- Espinoza, Flor A;
- Vergara, Victor M;
- Damaraju, Eswar;
- Henke, Kyle G;
- Faghiri, Ashkan;
- Turner, Jessica A;
- Belger, Aysenil A;
- Ford, Judith M;
- McEwen, Sarah C;
- Mathalon, Daniel H;
- Mueller, Bryon A;
- Potkin, Steven G;
- Preda, Adrian;
- Vaidya, Jatin G;
- van Erp, Theo GM;
- Calhoun, Vince D
Brain functional connectivity has been shown to change over time during resting state fMRI experiments. Close examination of temporal changes have revealed a small set of whole-brain connectivity patterns called dynamic states. Dynamic functional network connectivity (dFNC) studies have demonstrated that it is possible to replicate the dynamic states across several resting state experiments. However, estimation of states and their temporal dynamicity still suffers from noisy and imperfect estimations.
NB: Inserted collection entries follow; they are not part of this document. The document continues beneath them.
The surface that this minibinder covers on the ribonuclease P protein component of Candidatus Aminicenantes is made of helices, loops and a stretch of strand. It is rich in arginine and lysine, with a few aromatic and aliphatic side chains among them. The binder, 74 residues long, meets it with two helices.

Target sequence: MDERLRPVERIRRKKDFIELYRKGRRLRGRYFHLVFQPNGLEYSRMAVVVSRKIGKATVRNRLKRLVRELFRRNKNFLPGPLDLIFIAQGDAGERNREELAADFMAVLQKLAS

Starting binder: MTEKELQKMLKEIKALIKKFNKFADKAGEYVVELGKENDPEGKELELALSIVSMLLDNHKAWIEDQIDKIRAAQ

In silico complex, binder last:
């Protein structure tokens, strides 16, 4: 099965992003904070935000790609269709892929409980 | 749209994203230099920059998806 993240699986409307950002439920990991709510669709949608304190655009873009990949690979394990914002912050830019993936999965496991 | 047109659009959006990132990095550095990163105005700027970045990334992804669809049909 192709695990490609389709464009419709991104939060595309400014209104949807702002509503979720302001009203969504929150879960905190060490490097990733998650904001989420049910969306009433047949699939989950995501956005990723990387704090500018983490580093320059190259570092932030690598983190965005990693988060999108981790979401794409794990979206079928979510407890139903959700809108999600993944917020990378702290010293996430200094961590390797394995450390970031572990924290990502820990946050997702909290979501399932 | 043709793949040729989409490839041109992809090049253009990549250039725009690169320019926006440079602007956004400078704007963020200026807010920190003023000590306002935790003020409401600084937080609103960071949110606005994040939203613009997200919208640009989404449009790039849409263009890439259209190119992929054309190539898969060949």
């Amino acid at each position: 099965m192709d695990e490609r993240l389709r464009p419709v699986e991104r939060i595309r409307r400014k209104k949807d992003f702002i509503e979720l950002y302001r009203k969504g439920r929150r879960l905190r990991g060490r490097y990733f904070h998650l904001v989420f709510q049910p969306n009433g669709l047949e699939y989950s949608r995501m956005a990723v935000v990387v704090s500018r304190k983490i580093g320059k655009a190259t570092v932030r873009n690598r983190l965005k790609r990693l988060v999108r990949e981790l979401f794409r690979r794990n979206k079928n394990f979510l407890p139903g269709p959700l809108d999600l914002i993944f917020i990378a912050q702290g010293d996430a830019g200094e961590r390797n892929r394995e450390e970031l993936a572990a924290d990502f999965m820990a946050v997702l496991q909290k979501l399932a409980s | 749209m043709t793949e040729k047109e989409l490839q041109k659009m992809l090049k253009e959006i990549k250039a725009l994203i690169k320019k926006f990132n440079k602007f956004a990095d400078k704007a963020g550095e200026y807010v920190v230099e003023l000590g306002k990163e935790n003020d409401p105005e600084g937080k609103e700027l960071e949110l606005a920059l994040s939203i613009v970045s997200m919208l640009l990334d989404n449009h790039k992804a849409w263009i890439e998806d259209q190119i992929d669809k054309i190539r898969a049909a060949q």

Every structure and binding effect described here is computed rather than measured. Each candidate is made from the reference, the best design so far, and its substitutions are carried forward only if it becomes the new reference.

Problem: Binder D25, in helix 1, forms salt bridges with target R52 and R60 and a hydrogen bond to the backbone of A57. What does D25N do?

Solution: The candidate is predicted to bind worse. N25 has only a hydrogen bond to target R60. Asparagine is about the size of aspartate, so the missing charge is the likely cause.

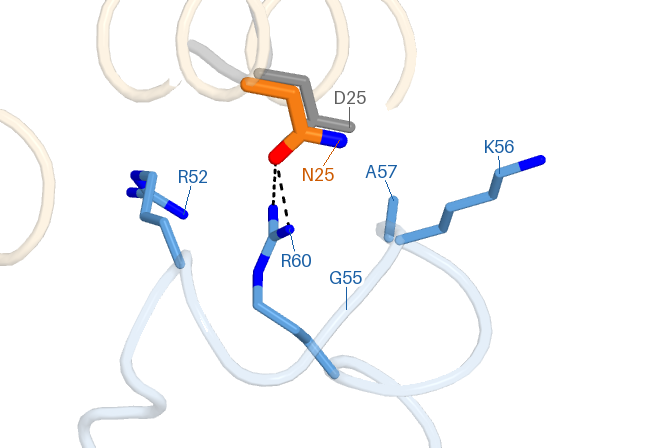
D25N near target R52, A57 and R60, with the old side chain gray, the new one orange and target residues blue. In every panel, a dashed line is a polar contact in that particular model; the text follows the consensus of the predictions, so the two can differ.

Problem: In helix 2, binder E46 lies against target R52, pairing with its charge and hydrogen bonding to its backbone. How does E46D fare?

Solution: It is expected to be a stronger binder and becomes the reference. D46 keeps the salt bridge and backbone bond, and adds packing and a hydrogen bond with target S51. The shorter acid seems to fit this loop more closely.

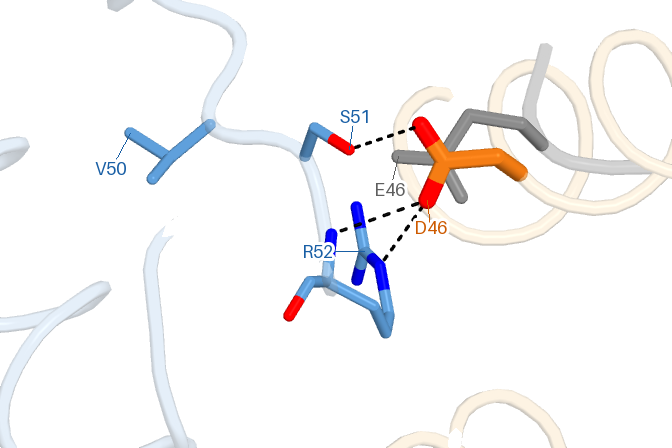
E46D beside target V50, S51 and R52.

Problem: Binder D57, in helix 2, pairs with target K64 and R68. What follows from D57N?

In regular dFNC implementations, states are estimated by comparing connectivity patterns through the data without considering time, in other words only zero order changes are examined. In this work we propose a method that includes first order variations of dFNC in the searching scheme of dynamic connectivity patterns. Our approach, referred to as temporal variation of functional network connectivity (tvFNC), estimates the derivative of dFNC, and then searches for reoccurring patterns of concurrent dFNC states and their derivatives. The tvFNC method is first validated using a simulated dataset and then applied to a resting-state fMRI sample including healthy controls (HC) and schizophrenia (SZ) patients and compared to the standard dFNC approach. Our dynamic approach reveals extra patterns in the connectivity derivatives complementing the already reported state patterns. State derivatives consist of additional information about increment and decrement of connectivity among brain networks not observed by the original dFNC method. The tvFNC shows more sensitivity than regular dFNC by uncovering additional FNC differences between the HC and SZ groups in each state. In summary, the tvFNC method provides a new and enhanced approach to examine time-varying functional connectivity.